• _Work order_
Check every line of the entries for "starting", and copy the lines that hold it.

----------------

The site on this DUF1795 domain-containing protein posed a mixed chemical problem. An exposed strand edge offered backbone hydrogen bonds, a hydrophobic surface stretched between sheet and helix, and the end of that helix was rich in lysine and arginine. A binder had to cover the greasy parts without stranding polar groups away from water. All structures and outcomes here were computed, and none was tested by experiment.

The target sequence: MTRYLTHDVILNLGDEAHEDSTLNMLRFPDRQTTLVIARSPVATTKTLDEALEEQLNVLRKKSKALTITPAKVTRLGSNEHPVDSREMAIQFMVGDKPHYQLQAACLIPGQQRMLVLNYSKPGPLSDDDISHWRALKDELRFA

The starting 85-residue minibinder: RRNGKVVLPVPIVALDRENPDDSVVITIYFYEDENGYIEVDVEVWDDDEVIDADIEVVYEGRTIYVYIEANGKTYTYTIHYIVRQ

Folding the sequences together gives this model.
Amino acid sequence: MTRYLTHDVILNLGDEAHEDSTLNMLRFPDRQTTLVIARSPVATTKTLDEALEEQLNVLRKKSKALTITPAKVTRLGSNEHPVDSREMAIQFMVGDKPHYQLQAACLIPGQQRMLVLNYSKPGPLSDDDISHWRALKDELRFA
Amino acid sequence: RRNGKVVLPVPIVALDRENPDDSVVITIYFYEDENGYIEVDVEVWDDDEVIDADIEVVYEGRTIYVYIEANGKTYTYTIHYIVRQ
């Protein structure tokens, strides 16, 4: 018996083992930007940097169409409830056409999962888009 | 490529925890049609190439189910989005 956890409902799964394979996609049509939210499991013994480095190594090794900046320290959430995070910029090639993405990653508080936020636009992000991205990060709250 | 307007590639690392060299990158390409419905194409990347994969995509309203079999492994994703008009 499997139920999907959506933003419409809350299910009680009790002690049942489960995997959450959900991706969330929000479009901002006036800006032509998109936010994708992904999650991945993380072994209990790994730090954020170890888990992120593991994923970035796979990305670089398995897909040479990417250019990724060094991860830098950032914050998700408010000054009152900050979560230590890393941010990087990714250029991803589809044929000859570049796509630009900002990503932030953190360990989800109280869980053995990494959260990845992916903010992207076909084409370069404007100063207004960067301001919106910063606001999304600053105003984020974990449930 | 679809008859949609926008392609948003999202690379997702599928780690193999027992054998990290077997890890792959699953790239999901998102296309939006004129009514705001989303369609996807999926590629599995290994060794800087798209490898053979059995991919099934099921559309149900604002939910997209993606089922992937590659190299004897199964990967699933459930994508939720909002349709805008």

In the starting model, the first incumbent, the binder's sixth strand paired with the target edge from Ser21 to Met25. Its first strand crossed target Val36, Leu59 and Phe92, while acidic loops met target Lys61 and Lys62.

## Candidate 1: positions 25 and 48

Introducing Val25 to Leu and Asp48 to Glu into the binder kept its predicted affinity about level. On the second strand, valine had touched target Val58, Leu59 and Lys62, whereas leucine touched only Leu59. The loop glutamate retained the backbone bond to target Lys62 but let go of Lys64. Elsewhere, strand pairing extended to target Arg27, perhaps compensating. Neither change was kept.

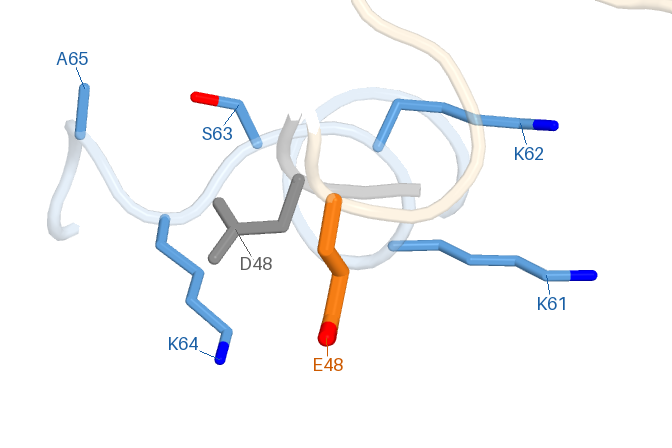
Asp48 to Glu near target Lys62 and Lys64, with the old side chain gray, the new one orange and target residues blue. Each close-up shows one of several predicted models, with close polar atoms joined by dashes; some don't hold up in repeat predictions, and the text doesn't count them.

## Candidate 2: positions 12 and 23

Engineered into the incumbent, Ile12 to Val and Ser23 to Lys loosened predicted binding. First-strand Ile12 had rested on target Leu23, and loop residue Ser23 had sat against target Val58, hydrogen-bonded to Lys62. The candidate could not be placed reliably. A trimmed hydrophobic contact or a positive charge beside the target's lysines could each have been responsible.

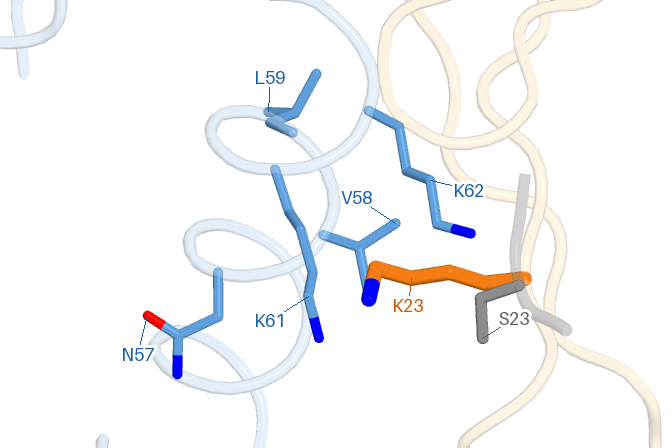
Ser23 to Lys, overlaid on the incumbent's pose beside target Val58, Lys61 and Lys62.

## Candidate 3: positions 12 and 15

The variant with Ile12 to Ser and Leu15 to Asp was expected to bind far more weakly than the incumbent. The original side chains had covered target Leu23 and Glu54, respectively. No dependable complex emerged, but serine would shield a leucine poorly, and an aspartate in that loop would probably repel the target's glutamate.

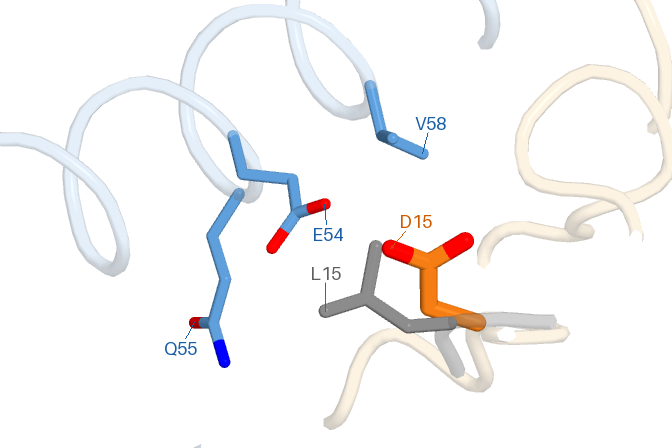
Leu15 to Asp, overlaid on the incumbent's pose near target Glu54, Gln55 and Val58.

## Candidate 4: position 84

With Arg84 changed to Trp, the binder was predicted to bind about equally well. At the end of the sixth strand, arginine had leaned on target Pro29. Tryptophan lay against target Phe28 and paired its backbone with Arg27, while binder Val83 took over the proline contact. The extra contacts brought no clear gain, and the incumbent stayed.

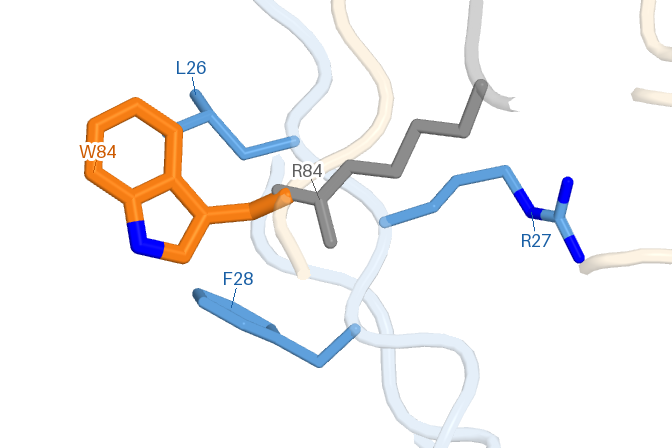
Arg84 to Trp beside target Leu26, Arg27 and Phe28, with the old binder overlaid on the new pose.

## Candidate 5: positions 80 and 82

----------------

• _Worked solution_
The starting 85-residue minibinder: RRNGKVVLPVPIVALDRENPDDSVVITIYFYEDENGYIEVDVEVWDDDEVIDADIEVVYEGRTIYVYIEANGKTYTYTIHYIVRQ
In the starting model, the first incumbent, the binder's sixth strand paired with the target edge from Ser21 to Met25. Its first strand crossed target Val36, Leu59 and Phe92, while acidic loops met target Lys61 and Lys62.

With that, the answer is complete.